Enfin, même si elle utilise un procédé réglementaire, on ne manquera pas de citer, dans la mesure où elle intervient dans le domaine législatif, l’ordonnance n° 2019-950 du 11 septembre 2019, qui traite de cette forme spécifique d’éducation qu’est l’éducation surveillée. Prise sur le fondement de l’habilitation accordée par la loi n° 2019-222 du 23 mars 2019 de réforme pour la justice, elle abroge la vieille ordonnance n° 45-174 du 2 février 1945 relative à l’enfance délinquante.

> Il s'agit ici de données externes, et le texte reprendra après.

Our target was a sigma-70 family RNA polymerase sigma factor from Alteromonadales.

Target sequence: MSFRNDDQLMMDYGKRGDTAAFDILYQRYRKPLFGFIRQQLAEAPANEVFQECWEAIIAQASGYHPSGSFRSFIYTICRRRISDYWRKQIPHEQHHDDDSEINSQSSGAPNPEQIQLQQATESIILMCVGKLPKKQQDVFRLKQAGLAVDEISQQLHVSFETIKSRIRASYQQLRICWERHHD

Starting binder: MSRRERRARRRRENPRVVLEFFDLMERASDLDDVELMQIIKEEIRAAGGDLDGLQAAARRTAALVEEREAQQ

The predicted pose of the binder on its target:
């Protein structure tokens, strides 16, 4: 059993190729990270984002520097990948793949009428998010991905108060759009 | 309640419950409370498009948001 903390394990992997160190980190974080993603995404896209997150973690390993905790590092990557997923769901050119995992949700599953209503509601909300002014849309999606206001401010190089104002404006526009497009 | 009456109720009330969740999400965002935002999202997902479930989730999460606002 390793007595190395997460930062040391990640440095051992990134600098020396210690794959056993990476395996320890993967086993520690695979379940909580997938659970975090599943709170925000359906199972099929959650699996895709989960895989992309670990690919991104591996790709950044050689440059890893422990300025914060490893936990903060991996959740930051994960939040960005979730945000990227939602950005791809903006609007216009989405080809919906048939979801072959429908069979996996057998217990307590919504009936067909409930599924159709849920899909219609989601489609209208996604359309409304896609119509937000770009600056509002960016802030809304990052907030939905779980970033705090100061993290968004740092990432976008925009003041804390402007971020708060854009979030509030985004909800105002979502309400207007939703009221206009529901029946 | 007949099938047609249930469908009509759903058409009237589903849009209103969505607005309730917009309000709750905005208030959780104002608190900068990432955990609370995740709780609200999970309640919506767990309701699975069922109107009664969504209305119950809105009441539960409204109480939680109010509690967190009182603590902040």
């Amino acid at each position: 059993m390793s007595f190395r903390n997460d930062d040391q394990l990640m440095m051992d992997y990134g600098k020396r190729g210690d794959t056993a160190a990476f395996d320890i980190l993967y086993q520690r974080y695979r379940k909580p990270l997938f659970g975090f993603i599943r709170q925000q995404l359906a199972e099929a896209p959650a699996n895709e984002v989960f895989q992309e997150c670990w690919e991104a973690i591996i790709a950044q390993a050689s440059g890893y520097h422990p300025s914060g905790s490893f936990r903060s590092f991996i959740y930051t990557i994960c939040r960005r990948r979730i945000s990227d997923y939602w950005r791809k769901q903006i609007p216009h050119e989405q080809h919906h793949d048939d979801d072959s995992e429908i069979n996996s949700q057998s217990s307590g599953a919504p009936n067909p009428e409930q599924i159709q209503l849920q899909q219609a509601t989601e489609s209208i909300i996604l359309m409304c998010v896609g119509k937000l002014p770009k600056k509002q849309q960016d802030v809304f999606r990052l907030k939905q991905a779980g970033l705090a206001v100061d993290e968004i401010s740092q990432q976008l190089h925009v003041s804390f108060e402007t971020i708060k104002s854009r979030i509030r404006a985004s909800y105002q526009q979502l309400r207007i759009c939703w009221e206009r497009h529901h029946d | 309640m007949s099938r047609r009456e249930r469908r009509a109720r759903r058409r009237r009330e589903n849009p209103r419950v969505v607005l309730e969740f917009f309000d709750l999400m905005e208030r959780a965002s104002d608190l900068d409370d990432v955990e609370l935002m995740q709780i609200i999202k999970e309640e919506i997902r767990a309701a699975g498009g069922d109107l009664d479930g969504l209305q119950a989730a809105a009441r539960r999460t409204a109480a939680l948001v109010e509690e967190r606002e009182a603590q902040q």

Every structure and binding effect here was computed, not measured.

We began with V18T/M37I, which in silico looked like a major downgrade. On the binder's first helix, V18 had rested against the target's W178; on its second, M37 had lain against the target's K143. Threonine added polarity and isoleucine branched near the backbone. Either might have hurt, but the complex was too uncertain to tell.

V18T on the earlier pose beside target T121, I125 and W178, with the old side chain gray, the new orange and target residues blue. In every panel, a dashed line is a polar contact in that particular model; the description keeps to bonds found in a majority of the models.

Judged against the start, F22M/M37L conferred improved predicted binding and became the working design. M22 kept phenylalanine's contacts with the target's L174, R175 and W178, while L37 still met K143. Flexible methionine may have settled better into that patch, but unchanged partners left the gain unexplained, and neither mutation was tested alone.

La ministre de la justice reprochait à ce texte le sentiment d’incohérence et d’illisibilité qu’il suscitait à la suite de la quarantaine de modifications qu’il avait subies depuis son émission.

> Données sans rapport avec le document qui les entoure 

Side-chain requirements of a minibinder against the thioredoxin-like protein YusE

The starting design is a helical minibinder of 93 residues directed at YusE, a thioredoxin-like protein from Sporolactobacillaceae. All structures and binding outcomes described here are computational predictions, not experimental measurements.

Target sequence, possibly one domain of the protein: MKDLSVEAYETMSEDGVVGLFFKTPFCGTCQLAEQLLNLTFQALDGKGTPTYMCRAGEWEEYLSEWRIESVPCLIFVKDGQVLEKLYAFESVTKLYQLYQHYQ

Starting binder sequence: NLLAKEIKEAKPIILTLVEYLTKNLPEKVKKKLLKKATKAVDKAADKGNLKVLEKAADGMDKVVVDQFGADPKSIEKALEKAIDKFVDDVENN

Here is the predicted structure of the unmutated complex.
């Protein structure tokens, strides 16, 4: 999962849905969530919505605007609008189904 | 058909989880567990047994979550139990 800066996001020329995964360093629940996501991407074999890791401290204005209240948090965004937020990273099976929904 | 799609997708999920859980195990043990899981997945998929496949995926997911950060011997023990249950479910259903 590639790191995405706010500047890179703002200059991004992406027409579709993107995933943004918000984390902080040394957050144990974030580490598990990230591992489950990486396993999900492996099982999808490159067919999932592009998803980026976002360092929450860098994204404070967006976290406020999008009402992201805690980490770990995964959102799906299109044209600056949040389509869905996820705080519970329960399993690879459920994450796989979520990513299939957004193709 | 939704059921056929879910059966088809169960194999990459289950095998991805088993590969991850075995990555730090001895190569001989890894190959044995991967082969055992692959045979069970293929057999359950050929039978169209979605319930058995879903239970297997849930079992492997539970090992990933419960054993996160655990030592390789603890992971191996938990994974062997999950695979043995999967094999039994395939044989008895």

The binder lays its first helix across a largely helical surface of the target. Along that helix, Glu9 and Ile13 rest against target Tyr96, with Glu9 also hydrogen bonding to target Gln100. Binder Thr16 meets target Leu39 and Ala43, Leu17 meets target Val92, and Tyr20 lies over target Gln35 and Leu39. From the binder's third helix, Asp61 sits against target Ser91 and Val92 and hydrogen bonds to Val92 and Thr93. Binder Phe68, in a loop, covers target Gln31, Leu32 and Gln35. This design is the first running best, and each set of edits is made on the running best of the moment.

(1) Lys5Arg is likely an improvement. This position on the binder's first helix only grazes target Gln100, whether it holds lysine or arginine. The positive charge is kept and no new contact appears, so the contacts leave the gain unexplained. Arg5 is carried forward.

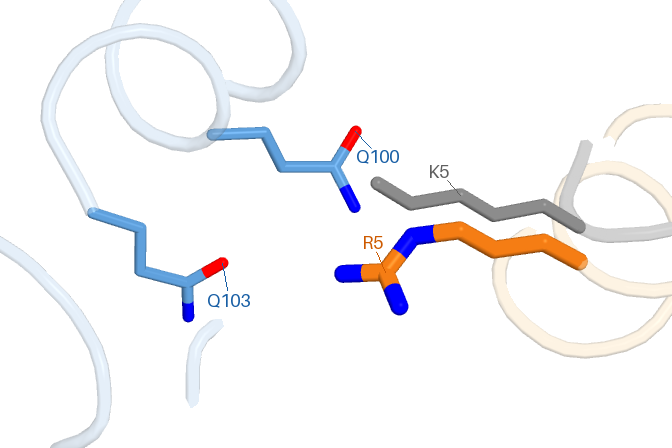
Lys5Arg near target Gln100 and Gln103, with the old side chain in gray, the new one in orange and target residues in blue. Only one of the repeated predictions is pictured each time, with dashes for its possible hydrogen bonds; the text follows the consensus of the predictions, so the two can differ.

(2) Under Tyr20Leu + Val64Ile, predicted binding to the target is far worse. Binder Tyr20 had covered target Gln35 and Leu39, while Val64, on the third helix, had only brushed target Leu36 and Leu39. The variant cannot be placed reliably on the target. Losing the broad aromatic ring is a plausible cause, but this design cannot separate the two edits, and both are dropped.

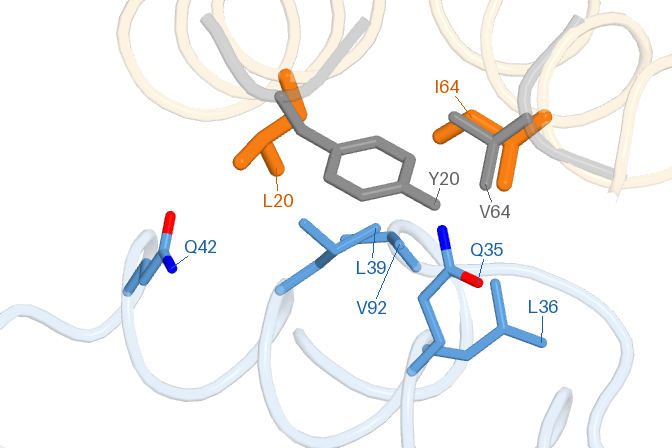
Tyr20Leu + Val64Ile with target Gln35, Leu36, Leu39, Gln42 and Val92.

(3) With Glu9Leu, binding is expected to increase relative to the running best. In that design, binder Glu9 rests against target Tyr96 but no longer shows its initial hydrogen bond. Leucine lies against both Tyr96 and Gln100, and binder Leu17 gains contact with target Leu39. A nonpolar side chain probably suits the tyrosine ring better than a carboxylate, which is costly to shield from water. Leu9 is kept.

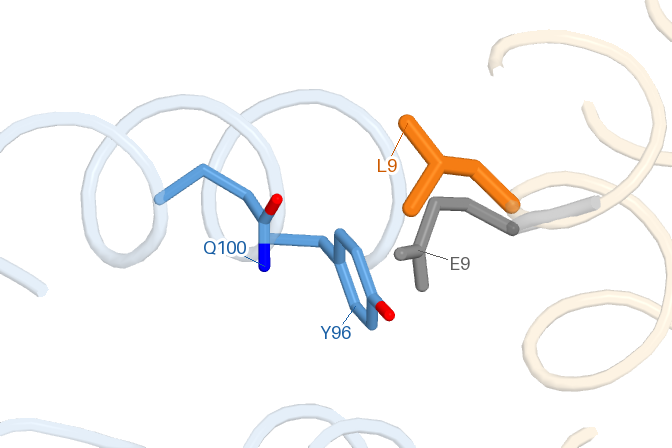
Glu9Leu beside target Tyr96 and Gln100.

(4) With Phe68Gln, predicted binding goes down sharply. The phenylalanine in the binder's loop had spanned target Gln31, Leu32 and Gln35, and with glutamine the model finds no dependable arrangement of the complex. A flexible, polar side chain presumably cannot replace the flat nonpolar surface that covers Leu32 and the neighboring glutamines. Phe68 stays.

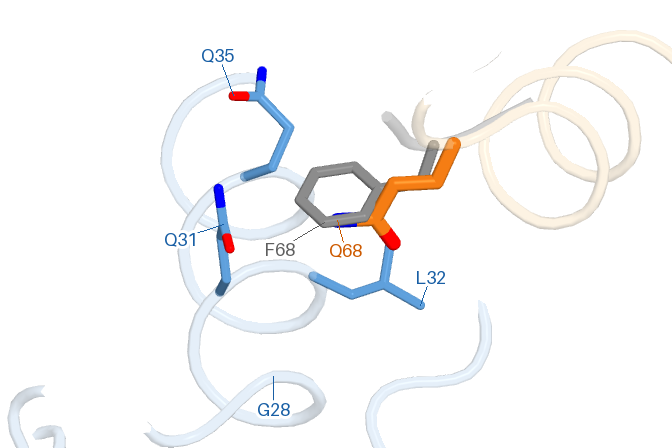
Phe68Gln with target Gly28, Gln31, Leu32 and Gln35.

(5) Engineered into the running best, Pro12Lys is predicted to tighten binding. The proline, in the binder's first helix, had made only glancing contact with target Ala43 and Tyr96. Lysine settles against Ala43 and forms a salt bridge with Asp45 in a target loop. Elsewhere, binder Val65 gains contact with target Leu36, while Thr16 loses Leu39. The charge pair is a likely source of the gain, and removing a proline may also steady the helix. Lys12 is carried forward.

Le nouveau code de justice pénale des mineurs, qui s’y substitue, maintient plusieurs principes fondamentaux qui inspiraient l’ordonnance de 45 : d’abord l’idée de la primauté de l’éducatif sur le répressif, qui impose de rechercher le relèvement éducatif et moral des mineurs par des mesures adaptées à leur personnalité et à leur âge. La priorité est donnée à l’action éducative, une peine n’étant prononcée que si la mesure éducative est insuffisante. Le code maintient l’âge de la majorité pénale à 18 ans et laisse subsister l’atténuation de responsabilité : la sanction encourue est fonction de l’âge du mineur au moment des faits. Il conserve enfin le principe de la spécialisation de la justice des mineurs, qui impose que les mineurs soient jugés par une juridiction spécialisée ou selon des procédures appropriés.

Ce qui change, c’est d’abord l’établissement d’une présomption de non-discernement pour les enfants de moins de treize ans, inspirée par la Convention internationale des droits de l’enfant. Ce n’est qu’une présomption qui peut être renversée par le juge. Mais, en principe, en dessous de cet âge, les enfants ne peuvent être soumis qu’à des mesures d’assistance ou d’éducation judiciaires, accompagnements individualisés construits à partir d’une évaluation de leur situation personnelle, familiale, sanitaire et sociale du mineur, qui vise sa protection, son assistance, son éducation, son insertion et son accès aux soins.

Par ailleurs, une nouvelle mesure unique, la mise à l’épreuve éducative remplace les dispositifs existants : après avoir été déclaré coupable, déclaration qui doit désormais intervenir en présence des parents dans un délai de trois mois, le mineur est suivi par un éducateur, sous le contrôle du juge, pendant une durée de six à neuf mois. La mesure peut être assortie de modules cadrant le travail éducatif. Le module de placement permet de confier le mineur à un membre de sa famille ou à une personne digne de confiance, à un établissement de la protection judiciaire de la jeunesse ou à un établissement habilité ; le module d’insertion permet un accueil de jour, un placement en internat scolaire ou dans un établissement habilité d’enseignement ou de formation ; le module de prise en charge en matière de santé permet d’orienter le mineur vers une prise en charge sanitaire, un placement en établissement de santé ou un placement dans un établissement médico-social ; le module de réparation de l’infraction consiste en une activité d’aide ou de réparation à l’égard de la victime ou dans l’intérêt de la société ; il peut également consister en une activité de médiation entre le mineur et la victime. Les centres éducatifs fermés subsistent.

L’entrée en vigueur de la réforme est prévue pour le 1er octobre 2020. En attendant, la garde des sceaux a déposé sur le bureau de l’AN, le 30 octobre 2019, un projet de loi de ratification (n° 2367 AN) qui permettra au Parlement de réexaminer le texte du code et, éventuellement, de le modifier à loisir.